Yield is the annual rental income divided by the property market value times by a 100. A property valued at £100k, with a rental income of £10k, has a 10% yield.
Every property investor wants to know about the yield, but how does yield really help an investor decide on a deal.
Yield can definitely break a deal, but not necessarily make a deal. To explain this, some assumption has to be made. Majority of investors optimally leverage with a mortgage of 75% LTV and aim for positive cash-flow. For those who are not are either not optimally leveraged, or running a negative cash-flow asset and speculating on capital growth.
Deciphering yield
By just knowing the yield (rental income) without the costs (mortgage interest, ground rent, service charges, estate agent fees, repairs/maintenance, estimated voids) it is impossible to work out the cash-flow. The costs do vary slightly based on the location and type of property (particularly leasehold or freehold), but in general, 2.0-2.5% of the yield is required for the mortgage interest, and another 3.0-3.5% is needed to cover other costs. Totaling of 5-6% costs. These figures are created with some generalised assumptions and will need to be tailored for the location and type of properties you are investing in. Therefore, to keep a property of £200k in a good condition, will incur a cost of about £10k to £12k a year (5-6%).
Yield breaking a deal
From the example above, a yield of between 5-6% will enable you to break even on cash-flow (yield equals cost). For this reason, for my property portfolio, deals with yields below 6% will categorically not be considered. Yield enables you, as a property investor to rule out deals very promptly and effectively. Just to give you a general idea, my property portfolio yields ranges from 7 to 11% on single buy-to-lets, optimally leverage with positive cashflow.

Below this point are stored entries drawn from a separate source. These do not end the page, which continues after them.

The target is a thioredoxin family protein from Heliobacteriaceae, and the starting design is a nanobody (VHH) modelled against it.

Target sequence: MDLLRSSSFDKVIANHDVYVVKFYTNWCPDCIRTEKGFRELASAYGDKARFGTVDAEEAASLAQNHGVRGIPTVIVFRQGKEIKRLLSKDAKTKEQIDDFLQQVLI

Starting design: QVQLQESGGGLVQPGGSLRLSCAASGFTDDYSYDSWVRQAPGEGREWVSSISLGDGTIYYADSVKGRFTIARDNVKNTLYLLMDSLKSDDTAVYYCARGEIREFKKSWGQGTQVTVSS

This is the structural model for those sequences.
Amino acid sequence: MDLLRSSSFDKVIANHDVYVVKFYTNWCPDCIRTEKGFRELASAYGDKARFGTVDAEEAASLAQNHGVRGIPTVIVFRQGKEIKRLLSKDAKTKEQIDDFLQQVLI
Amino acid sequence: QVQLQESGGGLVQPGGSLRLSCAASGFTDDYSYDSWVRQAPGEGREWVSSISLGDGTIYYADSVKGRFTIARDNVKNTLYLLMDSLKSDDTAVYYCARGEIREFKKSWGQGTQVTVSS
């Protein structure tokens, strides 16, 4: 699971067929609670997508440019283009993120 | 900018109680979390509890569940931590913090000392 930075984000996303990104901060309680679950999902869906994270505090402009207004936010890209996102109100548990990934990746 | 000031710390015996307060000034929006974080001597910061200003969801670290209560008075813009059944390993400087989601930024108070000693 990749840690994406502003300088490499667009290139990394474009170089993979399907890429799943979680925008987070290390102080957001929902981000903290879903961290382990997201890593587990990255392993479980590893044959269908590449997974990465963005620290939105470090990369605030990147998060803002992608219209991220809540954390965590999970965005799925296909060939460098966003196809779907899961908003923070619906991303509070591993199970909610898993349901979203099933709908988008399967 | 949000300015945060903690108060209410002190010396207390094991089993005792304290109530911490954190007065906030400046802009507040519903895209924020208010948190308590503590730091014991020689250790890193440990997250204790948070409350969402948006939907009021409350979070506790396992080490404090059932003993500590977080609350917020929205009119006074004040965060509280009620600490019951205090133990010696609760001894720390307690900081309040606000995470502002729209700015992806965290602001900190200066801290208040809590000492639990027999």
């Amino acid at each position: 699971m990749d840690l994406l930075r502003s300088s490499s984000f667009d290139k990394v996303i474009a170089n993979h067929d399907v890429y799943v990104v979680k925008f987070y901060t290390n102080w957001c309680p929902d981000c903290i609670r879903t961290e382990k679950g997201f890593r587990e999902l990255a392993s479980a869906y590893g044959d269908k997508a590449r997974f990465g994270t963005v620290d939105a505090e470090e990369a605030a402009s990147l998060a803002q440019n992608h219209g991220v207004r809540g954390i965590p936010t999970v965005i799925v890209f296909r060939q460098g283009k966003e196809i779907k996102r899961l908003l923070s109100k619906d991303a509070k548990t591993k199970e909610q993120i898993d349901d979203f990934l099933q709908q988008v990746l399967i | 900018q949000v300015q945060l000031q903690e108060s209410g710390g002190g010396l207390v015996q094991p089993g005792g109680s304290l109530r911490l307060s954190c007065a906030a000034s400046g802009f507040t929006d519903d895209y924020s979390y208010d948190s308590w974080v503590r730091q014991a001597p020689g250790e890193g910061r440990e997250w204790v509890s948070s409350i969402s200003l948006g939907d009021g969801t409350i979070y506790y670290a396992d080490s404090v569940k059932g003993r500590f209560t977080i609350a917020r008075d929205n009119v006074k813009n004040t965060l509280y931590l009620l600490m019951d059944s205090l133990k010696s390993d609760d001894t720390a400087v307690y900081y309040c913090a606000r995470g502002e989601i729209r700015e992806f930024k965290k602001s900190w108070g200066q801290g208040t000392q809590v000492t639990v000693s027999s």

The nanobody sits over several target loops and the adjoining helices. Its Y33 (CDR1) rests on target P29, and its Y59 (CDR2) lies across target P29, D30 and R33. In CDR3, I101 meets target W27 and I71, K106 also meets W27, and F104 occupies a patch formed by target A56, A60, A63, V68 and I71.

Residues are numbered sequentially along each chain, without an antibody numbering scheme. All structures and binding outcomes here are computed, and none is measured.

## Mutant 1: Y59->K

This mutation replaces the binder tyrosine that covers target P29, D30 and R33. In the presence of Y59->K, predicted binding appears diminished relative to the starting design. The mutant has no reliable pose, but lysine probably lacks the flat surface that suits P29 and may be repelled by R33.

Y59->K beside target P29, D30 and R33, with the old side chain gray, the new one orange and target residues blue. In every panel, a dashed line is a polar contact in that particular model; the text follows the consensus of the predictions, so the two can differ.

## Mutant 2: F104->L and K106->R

Hence, yield only helps to qualify the deal for consideration, not to help make the decision to acquire the deal. Over 90% of the above 6% yield deals provided to me are rejected on further analysis based on my investment criteria model on capital growth and cash-flow forecast, location, population size, salary-to-property price ratio, type of property, walkscore, crime statistics, sizes of the living/bedrooms and so on.
Screening tool
Therefore, yield is only as good as a quick screening tool on property deals, and the magic number appears to be a minimum of 6%.